Drop all pictures and repeat exactly the lines from the line holding "V57R and T58R" through the end of the records.

> **Recorded data**
═══

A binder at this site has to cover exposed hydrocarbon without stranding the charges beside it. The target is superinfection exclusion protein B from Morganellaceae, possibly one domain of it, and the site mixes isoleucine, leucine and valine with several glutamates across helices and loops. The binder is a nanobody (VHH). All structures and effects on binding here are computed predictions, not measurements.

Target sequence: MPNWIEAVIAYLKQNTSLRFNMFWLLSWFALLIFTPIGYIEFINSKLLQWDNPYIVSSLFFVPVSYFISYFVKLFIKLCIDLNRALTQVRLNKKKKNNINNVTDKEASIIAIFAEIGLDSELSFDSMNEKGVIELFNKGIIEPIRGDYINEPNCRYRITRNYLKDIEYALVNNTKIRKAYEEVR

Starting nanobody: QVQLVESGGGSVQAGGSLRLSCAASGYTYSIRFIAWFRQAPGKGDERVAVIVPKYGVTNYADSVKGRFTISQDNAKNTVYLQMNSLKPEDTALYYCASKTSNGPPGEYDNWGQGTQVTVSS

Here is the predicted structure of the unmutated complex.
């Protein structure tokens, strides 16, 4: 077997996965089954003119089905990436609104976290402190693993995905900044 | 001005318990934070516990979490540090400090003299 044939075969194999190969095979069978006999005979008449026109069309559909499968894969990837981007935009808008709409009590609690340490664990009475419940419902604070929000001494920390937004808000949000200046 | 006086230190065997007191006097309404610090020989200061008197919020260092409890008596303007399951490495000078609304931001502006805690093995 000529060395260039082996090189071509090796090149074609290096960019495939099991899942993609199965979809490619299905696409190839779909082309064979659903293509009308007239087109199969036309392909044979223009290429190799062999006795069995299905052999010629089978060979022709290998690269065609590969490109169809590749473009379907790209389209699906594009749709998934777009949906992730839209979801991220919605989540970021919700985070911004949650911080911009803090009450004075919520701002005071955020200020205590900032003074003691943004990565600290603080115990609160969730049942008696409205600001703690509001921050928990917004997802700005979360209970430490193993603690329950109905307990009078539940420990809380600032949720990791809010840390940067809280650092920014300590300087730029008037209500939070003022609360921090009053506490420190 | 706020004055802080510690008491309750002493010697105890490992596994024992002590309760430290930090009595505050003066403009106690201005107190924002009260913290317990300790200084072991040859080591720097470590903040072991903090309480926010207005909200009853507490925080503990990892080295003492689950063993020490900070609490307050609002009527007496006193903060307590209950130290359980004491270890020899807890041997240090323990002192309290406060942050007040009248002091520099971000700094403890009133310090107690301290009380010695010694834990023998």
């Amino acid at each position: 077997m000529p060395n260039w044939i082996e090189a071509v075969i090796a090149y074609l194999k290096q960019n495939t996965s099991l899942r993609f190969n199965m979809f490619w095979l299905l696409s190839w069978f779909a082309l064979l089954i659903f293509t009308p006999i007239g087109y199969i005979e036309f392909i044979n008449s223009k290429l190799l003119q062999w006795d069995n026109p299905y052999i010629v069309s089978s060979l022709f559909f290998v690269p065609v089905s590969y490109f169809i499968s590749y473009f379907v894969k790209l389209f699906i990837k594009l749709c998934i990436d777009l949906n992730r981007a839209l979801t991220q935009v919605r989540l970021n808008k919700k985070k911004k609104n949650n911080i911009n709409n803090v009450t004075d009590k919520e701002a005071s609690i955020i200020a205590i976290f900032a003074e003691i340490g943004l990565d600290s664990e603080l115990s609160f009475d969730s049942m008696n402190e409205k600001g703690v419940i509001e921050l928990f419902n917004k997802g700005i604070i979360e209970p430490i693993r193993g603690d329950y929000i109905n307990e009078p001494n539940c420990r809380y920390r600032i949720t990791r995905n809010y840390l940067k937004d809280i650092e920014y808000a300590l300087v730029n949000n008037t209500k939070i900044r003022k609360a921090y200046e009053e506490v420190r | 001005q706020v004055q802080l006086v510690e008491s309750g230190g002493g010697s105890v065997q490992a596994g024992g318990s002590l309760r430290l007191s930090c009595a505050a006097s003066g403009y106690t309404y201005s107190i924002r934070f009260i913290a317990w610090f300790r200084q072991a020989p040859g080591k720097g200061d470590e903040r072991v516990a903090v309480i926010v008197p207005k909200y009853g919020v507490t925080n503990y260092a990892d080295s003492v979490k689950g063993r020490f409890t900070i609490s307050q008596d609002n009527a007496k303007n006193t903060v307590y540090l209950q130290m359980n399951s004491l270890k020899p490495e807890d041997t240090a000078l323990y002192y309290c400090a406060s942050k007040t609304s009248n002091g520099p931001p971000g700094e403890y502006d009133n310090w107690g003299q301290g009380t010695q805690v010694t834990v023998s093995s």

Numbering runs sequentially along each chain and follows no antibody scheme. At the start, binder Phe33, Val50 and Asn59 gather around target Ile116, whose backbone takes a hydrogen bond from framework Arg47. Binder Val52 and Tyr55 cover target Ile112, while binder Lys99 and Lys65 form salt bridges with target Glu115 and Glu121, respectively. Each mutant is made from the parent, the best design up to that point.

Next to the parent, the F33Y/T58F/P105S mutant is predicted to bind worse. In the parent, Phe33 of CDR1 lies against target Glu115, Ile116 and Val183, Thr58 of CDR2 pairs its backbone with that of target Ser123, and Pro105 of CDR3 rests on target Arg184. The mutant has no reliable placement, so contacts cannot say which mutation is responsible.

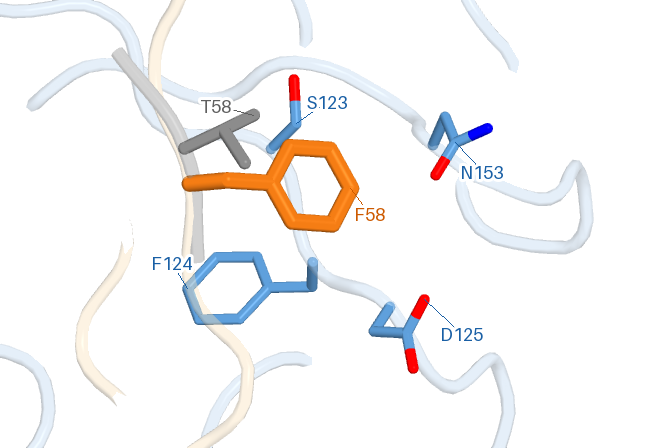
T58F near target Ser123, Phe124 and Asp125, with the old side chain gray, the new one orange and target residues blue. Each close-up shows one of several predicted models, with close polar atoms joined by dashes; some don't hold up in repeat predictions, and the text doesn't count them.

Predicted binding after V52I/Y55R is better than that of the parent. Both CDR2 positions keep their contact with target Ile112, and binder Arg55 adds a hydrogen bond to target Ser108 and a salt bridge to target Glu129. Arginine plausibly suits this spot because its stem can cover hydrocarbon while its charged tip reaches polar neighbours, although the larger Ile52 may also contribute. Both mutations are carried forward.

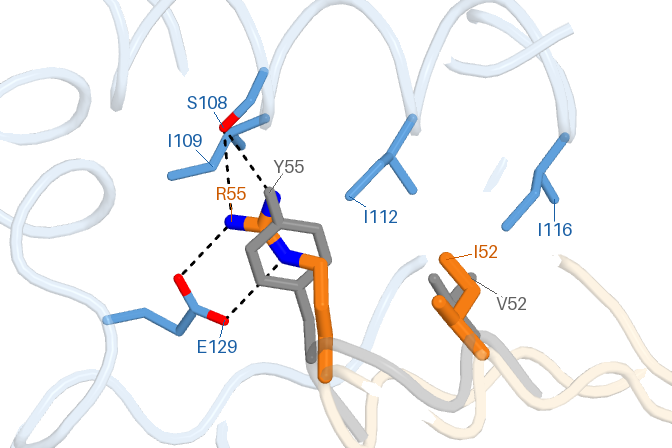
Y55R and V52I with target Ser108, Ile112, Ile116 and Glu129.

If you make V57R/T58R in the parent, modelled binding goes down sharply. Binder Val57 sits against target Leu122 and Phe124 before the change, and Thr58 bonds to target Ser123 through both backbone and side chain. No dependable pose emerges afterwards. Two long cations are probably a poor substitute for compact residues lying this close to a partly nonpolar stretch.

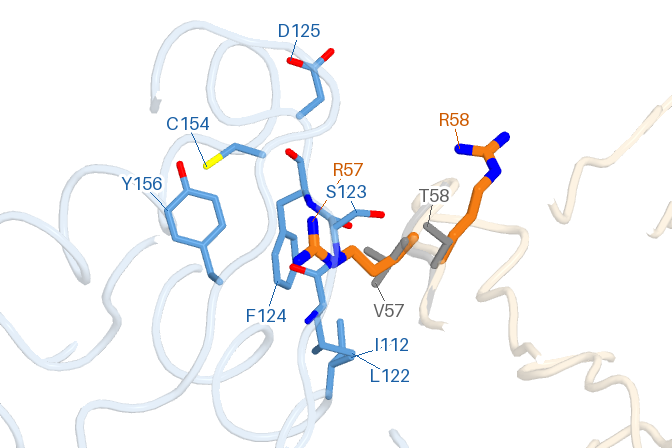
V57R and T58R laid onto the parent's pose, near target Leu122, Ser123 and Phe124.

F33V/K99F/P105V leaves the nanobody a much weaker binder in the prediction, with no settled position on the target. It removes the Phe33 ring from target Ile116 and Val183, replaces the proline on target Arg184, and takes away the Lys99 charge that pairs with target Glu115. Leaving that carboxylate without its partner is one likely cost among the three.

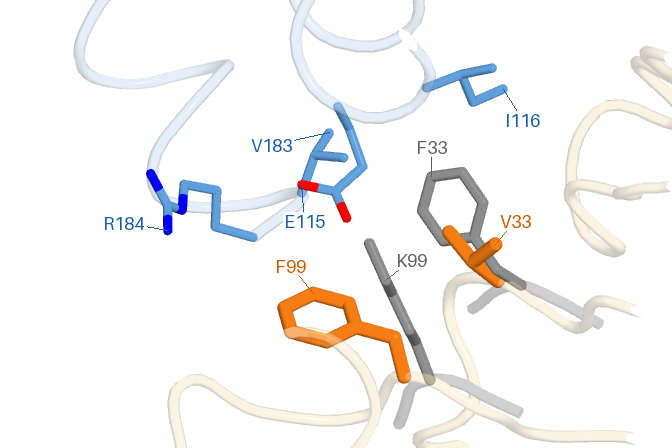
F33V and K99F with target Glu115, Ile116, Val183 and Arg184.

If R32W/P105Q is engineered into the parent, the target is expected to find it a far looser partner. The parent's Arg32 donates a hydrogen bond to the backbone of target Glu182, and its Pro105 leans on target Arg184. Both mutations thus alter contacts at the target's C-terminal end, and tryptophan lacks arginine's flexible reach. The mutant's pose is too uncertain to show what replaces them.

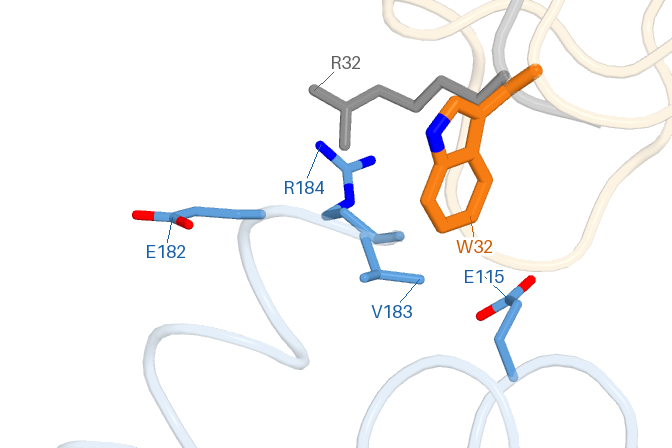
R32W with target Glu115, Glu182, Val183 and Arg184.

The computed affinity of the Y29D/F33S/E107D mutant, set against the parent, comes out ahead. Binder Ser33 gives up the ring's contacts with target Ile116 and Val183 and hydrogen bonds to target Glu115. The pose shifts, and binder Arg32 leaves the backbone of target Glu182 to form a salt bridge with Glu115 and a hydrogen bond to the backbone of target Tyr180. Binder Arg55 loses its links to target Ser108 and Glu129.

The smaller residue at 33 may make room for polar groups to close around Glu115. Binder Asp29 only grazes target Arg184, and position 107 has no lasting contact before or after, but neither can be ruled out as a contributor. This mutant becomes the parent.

═══

> **Result**
V57R and T58R laid onto the parent's pose, near target Leu122, Ser123 and Phe124.

F33V/K99F/P105V leaves the nanobody a much weaker binder in the prediction, with no settled position on the target. It removes the Phe33 ring from target Ile116 and Val183, replaces the proline on target Arg184, and takes away the Lys99 charge that pairs with target Glu115. Leaving that carboxylate without its partner is one likely cost among the three.

F33V and K99F with target Glu115, Ile116, Val183 and Arg184.

If R32W/P105Q is engineered into the parent, the target is expected to find it a far looser partner. The parent's Arg32 donates a hydrogen bond to the backbone of target Glu182, and its Pro105 leans on target Arg184. Both mutations thus alter contacts at the target's C-terminal end, and tryptophan lacks arginine's flexible reach. The mutant's pose is too uncertain to show what replaces them.

R32W with target Glu115, Glu182, Val183 and Arg184.

The computed affinity of the Y29D/F33S/E107D mutant, set against the parent, comes out ahead. Binder Ser33 gives up the ring's contacts with target Ile116 and Val183 and hydrogen bonds to target Glu115. The pose shifts, and binder Arg32 leaves the backbone of target Glu182 to form a salt bridge with Glu115 and a hydrogen bond to the backbone of target Tyr180. Binder Arg55 loses its links to target Ser108 and Glu129.

The smaller residue at 33 may make room for polar groups to close around Glu115. Binder Asp29 only grazes target Arg184, and position 107 has no lasting contact before or after, but neither can be ruled out as a contributor. This mutant becomes the parent.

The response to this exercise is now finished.